Each record in the listing below is to be duplicated exactly.

BEGIN Task input

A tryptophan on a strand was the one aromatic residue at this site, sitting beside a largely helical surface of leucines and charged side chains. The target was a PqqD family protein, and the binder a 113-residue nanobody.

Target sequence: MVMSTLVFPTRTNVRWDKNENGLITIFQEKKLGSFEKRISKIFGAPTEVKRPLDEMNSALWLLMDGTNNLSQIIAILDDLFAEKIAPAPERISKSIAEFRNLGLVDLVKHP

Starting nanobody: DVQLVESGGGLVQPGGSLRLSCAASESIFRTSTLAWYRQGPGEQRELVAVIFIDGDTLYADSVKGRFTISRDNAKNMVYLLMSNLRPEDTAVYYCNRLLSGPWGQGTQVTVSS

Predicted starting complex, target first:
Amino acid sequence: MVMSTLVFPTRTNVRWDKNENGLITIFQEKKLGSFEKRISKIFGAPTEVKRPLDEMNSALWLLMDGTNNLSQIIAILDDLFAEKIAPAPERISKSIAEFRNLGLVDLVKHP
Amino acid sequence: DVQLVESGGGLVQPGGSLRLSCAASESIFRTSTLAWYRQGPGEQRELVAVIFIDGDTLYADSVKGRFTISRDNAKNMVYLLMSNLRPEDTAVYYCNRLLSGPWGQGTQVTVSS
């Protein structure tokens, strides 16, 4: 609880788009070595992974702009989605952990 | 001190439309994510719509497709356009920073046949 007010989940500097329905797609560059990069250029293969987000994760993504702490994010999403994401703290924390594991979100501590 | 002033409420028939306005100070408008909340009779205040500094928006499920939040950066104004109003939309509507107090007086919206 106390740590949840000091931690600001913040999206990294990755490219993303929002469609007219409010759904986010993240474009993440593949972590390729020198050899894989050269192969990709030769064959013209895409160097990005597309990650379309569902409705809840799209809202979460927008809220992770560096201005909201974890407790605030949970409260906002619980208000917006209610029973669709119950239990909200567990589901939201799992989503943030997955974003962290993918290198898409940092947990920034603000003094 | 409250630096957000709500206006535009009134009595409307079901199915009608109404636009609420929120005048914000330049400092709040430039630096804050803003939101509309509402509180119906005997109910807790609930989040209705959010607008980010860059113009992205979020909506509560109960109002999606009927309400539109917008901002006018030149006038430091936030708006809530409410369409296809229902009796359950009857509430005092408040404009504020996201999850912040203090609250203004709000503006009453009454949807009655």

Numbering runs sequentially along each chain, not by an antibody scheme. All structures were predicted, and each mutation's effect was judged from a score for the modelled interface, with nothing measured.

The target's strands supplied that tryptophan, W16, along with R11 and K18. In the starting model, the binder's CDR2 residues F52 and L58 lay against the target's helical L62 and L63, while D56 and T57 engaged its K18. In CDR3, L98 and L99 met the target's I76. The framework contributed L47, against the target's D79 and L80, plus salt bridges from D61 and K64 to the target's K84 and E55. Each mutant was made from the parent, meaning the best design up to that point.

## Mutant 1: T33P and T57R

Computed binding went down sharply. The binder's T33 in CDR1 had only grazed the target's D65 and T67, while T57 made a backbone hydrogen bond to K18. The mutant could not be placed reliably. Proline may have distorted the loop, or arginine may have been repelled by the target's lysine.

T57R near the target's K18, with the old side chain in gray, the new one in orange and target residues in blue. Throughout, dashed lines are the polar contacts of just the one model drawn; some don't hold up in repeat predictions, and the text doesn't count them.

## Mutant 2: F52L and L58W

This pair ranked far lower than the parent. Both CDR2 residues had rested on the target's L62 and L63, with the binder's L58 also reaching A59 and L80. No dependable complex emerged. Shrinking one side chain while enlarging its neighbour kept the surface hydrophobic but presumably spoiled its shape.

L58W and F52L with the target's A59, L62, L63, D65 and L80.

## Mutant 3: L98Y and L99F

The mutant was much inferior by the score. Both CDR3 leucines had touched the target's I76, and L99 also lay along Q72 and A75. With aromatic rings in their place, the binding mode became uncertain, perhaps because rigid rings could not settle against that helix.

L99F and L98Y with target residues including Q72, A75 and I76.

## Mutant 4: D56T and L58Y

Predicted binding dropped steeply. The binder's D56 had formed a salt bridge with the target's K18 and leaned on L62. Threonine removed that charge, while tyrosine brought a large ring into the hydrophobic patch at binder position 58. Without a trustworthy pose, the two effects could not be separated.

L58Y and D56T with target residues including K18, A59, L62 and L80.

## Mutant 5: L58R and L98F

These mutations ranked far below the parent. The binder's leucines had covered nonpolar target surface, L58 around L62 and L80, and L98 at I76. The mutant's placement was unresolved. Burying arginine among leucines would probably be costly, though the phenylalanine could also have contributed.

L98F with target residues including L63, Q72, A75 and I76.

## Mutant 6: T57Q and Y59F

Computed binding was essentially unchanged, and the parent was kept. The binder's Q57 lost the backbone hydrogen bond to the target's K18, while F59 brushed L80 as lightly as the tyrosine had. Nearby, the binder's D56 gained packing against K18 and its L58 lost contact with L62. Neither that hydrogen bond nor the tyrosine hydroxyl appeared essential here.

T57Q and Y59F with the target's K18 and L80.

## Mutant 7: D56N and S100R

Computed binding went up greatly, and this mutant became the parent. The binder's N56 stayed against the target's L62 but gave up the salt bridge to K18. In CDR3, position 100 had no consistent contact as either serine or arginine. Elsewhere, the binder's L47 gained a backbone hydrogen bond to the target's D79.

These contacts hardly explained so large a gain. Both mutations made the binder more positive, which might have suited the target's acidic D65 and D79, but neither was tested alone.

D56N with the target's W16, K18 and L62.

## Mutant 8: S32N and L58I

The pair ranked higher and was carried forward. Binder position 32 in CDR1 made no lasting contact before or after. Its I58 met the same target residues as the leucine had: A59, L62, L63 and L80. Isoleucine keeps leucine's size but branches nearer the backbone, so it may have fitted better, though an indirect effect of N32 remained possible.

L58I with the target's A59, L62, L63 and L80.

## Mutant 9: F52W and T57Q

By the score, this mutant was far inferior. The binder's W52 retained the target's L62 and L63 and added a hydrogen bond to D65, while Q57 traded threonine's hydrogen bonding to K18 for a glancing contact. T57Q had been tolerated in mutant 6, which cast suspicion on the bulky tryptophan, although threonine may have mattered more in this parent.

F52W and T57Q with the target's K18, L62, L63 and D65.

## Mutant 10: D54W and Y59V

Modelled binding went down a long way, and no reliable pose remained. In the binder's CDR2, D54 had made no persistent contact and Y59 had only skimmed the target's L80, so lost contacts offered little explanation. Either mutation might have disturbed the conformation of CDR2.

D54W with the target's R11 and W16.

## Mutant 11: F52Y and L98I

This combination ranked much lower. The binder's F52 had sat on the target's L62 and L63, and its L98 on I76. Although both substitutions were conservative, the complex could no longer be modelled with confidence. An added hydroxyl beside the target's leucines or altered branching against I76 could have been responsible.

END Task input

▶ _Exercise response_:
A tryptophan on a strand was the one aromatic residue at this site, sitting beside a largely helical surface of leucines and charged side chains. The target was a PqqD family protein, and the binder a 113-residue nanobody.

Target sequence: MVMSTLVFPTRTNVRWDKNENGLITIFQEKKLGSFEKRISKIFGAPTEVKRPLDEMNSALWLLMDGTNNLSQIIAILDDLFAEKIAPAPERISKSIAEFRNLGLVDLVKHP

Starting nanobody: DVQLVESGGGLVQPGGSLRLSCAASESIFRTSTLAWYRQGPGEQRELVAVIFIDGDTLYADSVKGRFTISRDNAKNMVYLLMSNLRPEDTAVYYCNRLLSGPWGQGTQVTVSS

Predicted starting complex, target first:
Amino acid sequence: MVMSTLVFPTRTNVRWDKNENGLITIFQEKKLGSFEKRISKIFGAPTEVKRPLDEMNSALWLLMDGTNNLSQIIAILDDLFAEKIAPAPERISKSIAEFRNLGLVDLVKHP
Amino acid sequence: DVQLVESGGGLVQPGGSLRLSCAASESIFRTSTLAWYRQGPGEQRELVAVIFIDGDTLYADSVKGRFTISRDNAKNMVYLLMSNLRPEDTAVYYCNRLLSGPWGQGTQVTVSS
């Protein structure tokens, strides 16, 4: 609880788009070595992974702009989605952990 | 001190439309994510719509497709356009920073046949 007010989940500097329905797609560059990069250029293969987000994760993504702490994010999403994401703290924390594991979100501590 | 002033409420028939306005100070408008909340009779205040500094928006499920939040950066104004109003939309509507107090007086919206 106390740590949840000091931690600001913040999206990294990755490219993303929002469609007219409010759904986010993240474009993440593949972590390729020198050899894989050269192969990709030769064959013209895409160097990005597309990650379309569902409705809840799209809202979460927008809220992770560096201005909201974890407790605030949970409260906002619980208000917006209610029973669709119950239990909200567990589901939201799992989503943030997955974003962290993918290198898409940092947990920034603000003094 | 409250630096957000709500206006535009009134009595409307079901199915009608109404636009609420929120005048914000330049400092709040430039630096804050803003939101509309509402509180119906005997109910807790609930989040209705959010607008980010860059113009992205979020909506509560109960109002999606009927309400539109917008901002006018030149006038430091936030708006809530409410369409296809229902009796359950009857509430005092408040404009504020996201999850912040203090609250203004709000503006009453009454949807009655």

Numbering runs sequentially along each chain, not by an antibody scheme. All structures were predicted, and each mutation's effect was judged from a score for the modelled interface, with nothing measured.

The target's strands supplied that tryptophan, W16, along with R11 and K18. In the starting model, the binder's CDR2 residues F52 and L58 lay against the target's helical L62 and L63, while D56 and T57 engaged its K18. In CDR3, L98 and L99 met the target's I76. The framework contributed L47, against the target's D79 and L80, plus salt bridges from D61 and K64 to the target's K84 and E55. Each mutant was made from the parent, meaning the best design up to that point.

## Mutant 1: T33P and T57R

Computed binding went down sharply. The binder's T33 in CDR1 had only grazed the target's D65 and T67, while T57 made a backbone hydrogen bond to K18. The mutant could not be placed reliably. Proline may have distorted the loop, or arginine may have been repelled by the target's lysine.

T57R near the target's K18, with the old side chain in gray, the new one in orange and target residues in blue. Throughout, dashed lines are the polar contacts of just the one model drawn; some don't hold up in repeat predictions, and the text doesn't count them.

## Mutant 2: F52L and L58W

This pair ranked far lower than the parent. Both CDR2 residues had rested on the target's L62 and L63, with the binder's L58 also reaching A59 and L80. No dependable complex emerged. Shrinking one side chain while enlarging its neighbour kept the surface hydrophobic but presumably spoiled its shape.

L58W and F52L with the target's A59, L62, L63, D65 and L80.

## Mutant 3: L98Y and L99F

The mutant was much inferior by the score. Both CDR3 leucines had touched the target's I76, and L99 also lay along Q72 and A75. With aromatic rings in their place, the binding mode became uncertain, perhaps because rigid rings could not settle against that helix.

L99F and L98Y with target residues including Q72, A75 and I76.

## Mutant 4: D56T and L58Y

Predicted binding dropped steeply. The binder's D56 had formed a salt bridge with the target's K18 and leaned on L62. Threonine removed that charge, while tyrosine brought a large ring into the hydrophobic patch at binder position 58. Without a trustworthy pose, the two effects could not be separated.

L58Y and D56T with target residues including K18, A59, L62 and L80.

## Mutant 5: L58R and L98F

These mutations ranked far below the parent. The binder's leucines had covered nonpolar target surface, L58 around L62 and L80, and L98 at I76. The mutant's placement was unresolved. Burying arginine among leucines would probably be costly, though the phenylalanine could also have contributed.

L98F with target residues including L63, Q72, A75 and I76.

## Mutant 6: T57Q and Y59F

Computed binding was essentially unchanged, and the parent was kept. The binder's Q57 lost the backbone hydrogen bond to the target's K18, while F59 brushed L80 as lightly as the tyrosine had. Nearby, the binder's D56 gained packing against K18 and its L58 lost contact with L62. Neither that hydrogen bond nor the tyrosine hydroxyl appeared essential here.

T57Q and Y59F with the target's K18 and L80.

## Mutant 7: D56N and S100R

Computed binding went up greatly, and this mutant became the parent. The binder's N56 stayed against the target's L62 but gave up the salt bridge to K18. In CDR3, position 100 had no consistent contact as either serine or arginine. Elsewhere, the binder's L47 gained a backbone hydrogen bond to the target's D79.

These contacts hardly explained so large a gain. Both mutations made the binder more positive, which might have suited the target's acidic D65 and D79, but neither was tested alone.

D56N with the target's W16, K18 and L62.

## Mutant 8: S32N and L58I

The pair ranked higher and was carried forward. Binder position 32 in CDR1 made no lasting contact before or after. Its I58 met the same target residues as the leucine had: A59, L62, L63 and L80. Isoleucine keeps leucine's size but branches nearer the backbone, so it may have fitted better, though an indirect effect of N32 remained possible.

L58I with the target's A59, L62, L63 and L80.

## Mutant 9: F52W and T57Q

By the score, this mutant was far inferior. The binder's W52 retained the target's L62 and L63 and added a hydrogen bond to D65, while Q57 traded threonine's hydrogen bonding to K18 for a glancing contact. T57Q had been tolerated in mutant 6, which cast suspicion on the bulky tryptophan, although threonine may have mattered more in this parent.

F52W and T57Q with the target's K18, L62, L63 and D65.

## Mutant 10: D54W and Y59V

Modelled binding went down a long way, and no reliable pose remained. In the binder's CDR2, D54 had made no persistent contact and Y59 had only skimmed the target's L80, so lost contacts offered little explanation. Either mutation might have disturbed the conformation of CDR2.

D54W with the target's R11 and W16.

## Mutant 11: F52Y and L98I

This combination ranked much lower. The binder's F52 had sat on the target's L62 and L63, and its L98 on I76. Although both substitutions were conservative, the complex could no longer be modelled with confidence. An added hydroxyl beside the target's leucines or altered branching against I76 could have been responsible.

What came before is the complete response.